A new drug is developed which selectively cleaves covalent
bonds between two sulfur atoms of non-adjacent amino acids
in a polypeptide chain. Which level of protein structure in
affected molecules would be most directly affected by the
drug
The tertiary structure of the affected protein molecules would be most directly affected by the drug as it is the level of protein structure where the non-adjacent amino acids are held together by disulfide bonds formed between the sulfur atoms. Disrupting these bonds would cause a structural change in the protein, altering its function.
Albumin is a large protein which circulates freely in human plasma. Another
type of protein, called aquaporins, act as a channel for water to enter and exit a
cell, and are located within the lipid bilayer of a cell’s plasma membrane. Based
on their physiological locations, how would the tertiary structure of these two
proteins mostly likely compare?
a. Albumin has more of nonpolar core with nonpolar out layer while
aquaporins have a more polar core with polar outer layer.
b. Albumin has more of nonpolar core with polar outer later while
aquaporins have more polar core with nonpolar outer layer.
c. Albumin has more polar core with non polar outer layer while
aquaporins have a more of non polar core with polar outer layer
d. Albumin has more polar core with polar outer layer while aquaporins
have a more of non polar core with non polar outer layer
c. Albumin has more polar core with non polar outer layer while aquaporins have a more non polar core with polar outer layer.
Albumin is a soluble protein that circulates freely in blood plasma, so it needs to be water-soluble. Therefore, it has a polar (hydrophilic) core that can interact with water molecules and a non-polar (hydrophobic) outer layer that interacts with other non-polar molecules in the body.

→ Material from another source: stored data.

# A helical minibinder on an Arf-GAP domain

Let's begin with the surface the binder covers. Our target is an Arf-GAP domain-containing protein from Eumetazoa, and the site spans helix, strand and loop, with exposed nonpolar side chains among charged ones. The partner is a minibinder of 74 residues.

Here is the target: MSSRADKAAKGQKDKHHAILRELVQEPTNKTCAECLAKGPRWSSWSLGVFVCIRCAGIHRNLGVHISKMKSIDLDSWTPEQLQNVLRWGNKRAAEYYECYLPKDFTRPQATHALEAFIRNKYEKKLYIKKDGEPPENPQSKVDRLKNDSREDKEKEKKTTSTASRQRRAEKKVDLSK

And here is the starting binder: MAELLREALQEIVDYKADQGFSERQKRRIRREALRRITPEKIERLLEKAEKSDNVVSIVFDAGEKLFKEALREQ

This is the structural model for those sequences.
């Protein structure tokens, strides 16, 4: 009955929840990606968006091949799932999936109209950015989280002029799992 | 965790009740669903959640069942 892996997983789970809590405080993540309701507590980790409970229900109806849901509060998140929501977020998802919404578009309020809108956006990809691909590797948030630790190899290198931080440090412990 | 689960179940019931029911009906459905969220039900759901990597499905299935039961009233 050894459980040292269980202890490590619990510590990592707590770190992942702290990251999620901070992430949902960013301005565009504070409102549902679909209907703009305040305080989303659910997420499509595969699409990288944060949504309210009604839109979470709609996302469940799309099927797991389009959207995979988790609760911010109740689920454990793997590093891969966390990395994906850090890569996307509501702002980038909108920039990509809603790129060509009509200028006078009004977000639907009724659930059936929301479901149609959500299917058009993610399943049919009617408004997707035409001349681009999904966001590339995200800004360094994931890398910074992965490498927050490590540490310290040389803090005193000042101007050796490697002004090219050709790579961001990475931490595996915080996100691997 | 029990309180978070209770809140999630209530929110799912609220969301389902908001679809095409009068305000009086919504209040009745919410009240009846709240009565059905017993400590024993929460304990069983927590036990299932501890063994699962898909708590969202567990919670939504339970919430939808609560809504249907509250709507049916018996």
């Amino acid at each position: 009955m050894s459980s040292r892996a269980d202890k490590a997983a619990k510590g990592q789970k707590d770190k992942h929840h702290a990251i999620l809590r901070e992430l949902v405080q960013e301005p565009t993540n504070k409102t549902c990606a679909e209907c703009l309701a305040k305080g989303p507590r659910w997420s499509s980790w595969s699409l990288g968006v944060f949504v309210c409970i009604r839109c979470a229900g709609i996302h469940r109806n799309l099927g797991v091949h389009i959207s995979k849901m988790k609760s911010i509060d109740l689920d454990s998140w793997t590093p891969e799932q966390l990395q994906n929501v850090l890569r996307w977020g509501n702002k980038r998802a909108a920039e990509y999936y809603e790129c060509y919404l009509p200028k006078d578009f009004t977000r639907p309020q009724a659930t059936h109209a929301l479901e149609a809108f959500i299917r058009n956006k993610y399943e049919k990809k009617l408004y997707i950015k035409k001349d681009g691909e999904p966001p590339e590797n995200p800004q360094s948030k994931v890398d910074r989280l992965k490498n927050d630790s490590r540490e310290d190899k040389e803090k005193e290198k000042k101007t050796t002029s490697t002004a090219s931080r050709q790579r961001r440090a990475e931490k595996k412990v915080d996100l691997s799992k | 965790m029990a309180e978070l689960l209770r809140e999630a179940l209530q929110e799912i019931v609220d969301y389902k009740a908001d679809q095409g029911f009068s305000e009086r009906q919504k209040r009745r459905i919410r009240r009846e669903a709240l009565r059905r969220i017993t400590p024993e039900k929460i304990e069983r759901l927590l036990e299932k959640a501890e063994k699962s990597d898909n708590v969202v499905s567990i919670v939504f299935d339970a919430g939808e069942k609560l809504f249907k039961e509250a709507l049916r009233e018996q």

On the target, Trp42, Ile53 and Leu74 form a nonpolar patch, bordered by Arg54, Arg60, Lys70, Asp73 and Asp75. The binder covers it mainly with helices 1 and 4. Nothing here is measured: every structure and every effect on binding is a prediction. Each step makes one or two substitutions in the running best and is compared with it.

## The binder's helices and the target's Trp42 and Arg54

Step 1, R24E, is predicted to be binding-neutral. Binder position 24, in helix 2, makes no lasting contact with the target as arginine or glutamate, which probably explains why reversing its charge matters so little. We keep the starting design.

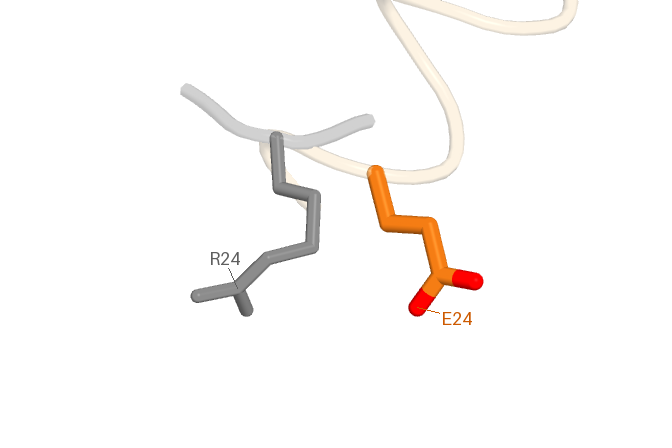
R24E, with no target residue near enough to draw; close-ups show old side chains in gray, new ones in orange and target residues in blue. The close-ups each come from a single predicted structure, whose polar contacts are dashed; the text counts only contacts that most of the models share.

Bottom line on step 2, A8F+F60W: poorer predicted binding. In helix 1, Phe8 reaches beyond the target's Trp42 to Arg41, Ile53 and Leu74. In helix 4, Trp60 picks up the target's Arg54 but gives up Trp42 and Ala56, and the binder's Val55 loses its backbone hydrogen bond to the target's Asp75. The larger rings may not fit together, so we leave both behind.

Aquaporins, on the other hand, are membrane proteins that need to interact with the non-polar lipid bilayer of the cell membrane in order to function. Therefore, they have a non-polar (hydrophobic) core that can interact with the lipid bilayer and a polar (hydrophilic) outer layer that interacts with water molecules.
The level of protein structure most directly affected by the drug that selectively cleaves covalent bonds between two sulfur atoms of non-adjacent amino acids in a polypeptide chain is the tertiary structure.

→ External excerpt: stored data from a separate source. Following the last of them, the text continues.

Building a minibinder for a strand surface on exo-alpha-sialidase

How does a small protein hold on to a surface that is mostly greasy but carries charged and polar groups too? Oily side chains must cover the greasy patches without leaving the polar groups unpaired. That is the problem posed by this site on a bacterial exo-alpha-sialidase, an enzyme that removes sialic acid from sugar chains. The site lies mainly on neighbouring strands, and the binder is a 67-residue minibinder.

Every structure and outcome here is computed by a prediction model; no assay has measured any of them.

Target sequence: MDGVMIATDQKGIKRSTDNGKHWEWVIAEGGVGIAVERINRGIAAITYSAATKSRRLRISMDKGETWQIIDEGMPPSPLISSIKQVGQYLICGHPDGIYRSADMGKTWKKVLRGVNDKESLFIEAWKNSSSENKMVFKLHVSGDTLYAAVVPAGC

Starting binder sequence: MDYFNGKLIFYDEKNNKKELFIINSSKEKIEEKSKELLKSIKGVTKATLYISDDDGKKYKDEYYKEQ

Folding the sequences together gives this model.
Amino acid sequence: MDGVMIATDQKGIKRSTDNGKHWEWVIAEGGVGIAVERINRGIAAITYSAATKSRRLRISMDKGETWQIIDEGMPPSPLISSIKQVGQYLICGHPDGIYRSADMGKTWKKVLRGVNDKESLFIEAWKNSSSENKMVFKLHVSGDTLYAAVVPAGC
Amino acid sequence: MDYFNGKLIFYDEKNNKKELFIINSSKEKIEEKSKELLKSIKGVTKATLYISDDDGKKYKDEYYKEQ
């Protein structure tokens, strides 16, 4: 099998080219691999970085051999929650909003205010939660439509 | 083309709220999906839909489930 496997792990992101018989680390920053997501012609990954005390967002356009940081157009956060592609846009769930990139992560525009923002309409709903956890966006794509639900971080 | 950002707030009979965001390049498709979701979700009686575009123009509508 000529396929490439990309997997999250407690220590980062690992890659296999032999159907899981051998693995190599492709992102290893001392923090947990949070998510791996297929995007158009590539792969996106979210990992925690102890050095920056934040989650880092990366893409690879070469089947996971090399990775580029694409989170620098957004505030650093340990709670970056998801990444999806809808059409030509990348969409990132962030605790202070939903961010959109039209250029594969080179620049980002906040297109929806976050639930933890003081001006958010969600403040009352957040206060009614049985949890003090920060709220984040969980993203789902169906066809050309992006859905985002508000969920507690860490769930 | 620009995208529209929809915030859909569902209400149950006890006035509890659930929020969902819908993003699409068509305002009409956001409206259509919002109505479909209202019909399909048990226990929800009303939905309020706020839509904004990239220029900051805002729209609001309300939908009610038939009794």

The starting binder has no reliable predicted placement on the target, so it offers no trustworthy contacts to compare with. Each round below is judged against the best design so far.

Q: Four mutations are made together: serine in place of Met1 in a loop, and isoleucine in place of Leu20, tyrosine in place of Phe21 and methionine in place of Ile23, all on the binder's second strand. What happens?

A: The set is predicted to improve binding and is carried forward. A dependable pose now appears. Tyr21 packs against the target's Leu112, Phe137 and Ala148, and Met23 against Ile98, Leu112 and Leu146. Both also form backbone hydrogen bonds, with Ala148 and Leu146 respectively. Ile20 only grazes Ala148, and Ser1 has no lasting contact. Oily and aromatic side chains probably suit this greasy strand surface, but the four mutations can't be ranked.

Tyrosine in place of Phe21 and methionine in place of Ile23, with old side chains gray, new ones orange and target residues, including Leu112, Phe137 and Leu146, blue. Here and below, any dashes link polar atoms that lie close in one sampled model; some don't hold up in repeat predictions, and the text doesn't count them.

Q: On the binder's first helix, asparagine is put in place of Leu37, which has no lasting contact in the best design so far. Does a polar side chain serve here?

To determine which level of protein structure would be most directly affected by the drug, we need to understand the different levels of protein structure.
Proteins have four levels of structure: primary, secondary, tertiary, and quaternary.
1. Primary structure: This level refers to the linear sequence of amino acids in a polypeptide chain. The primary structure is determined by the genetic information encoded in the DNA. It is held together by peptide bonds between adjacent amino acids.
2. Secondary structure: This level describes the local folding patterns within a polypeptide chain. The two most common types of secondary structure are alpha-helices and beta-sheets. These structures are formed by hydrogen bonding between the backbone atoms (i.e., the amino and carboxyl groups) of the amino acids.
3. Tertiary structure: This level represents the overall three-dimensional shape of a polypeptide chain. It is determined by the interactions between amino acid side chains, such as hydrophobic interactions, hydrogen bonding, disulfide bonds, and electrostatic interactions.
4. Quaternary structure: This level refers to the arrangement of multiple polypeptide chains (subunits) in a protein complex. Proteins with quaternary structure are composed of two or more polypeptide chains held together by various interactions.
Now, coming back to the question, the drug selectively cleaves covalent bonds between two sulfur atoms of non-adjacent amino acids in a polypeptide chain. Covalent bonds in proteins are generally involved in the tertiary structure, where sulfur atoms from cysteine residues can form disulfide bonds. These disulfide bonds are important for stabilizing and maintaining the three-dimensional structure of the protein.
Therefore, the most directly affected level of protein structure by this drug would be the tertiary structure. By cleaving the covalent bonds between sulfur atoms, the drug would disrupt the stabilizing disulfide bonds, leading to alterations or unfolding of the protein's three-dimensional structure.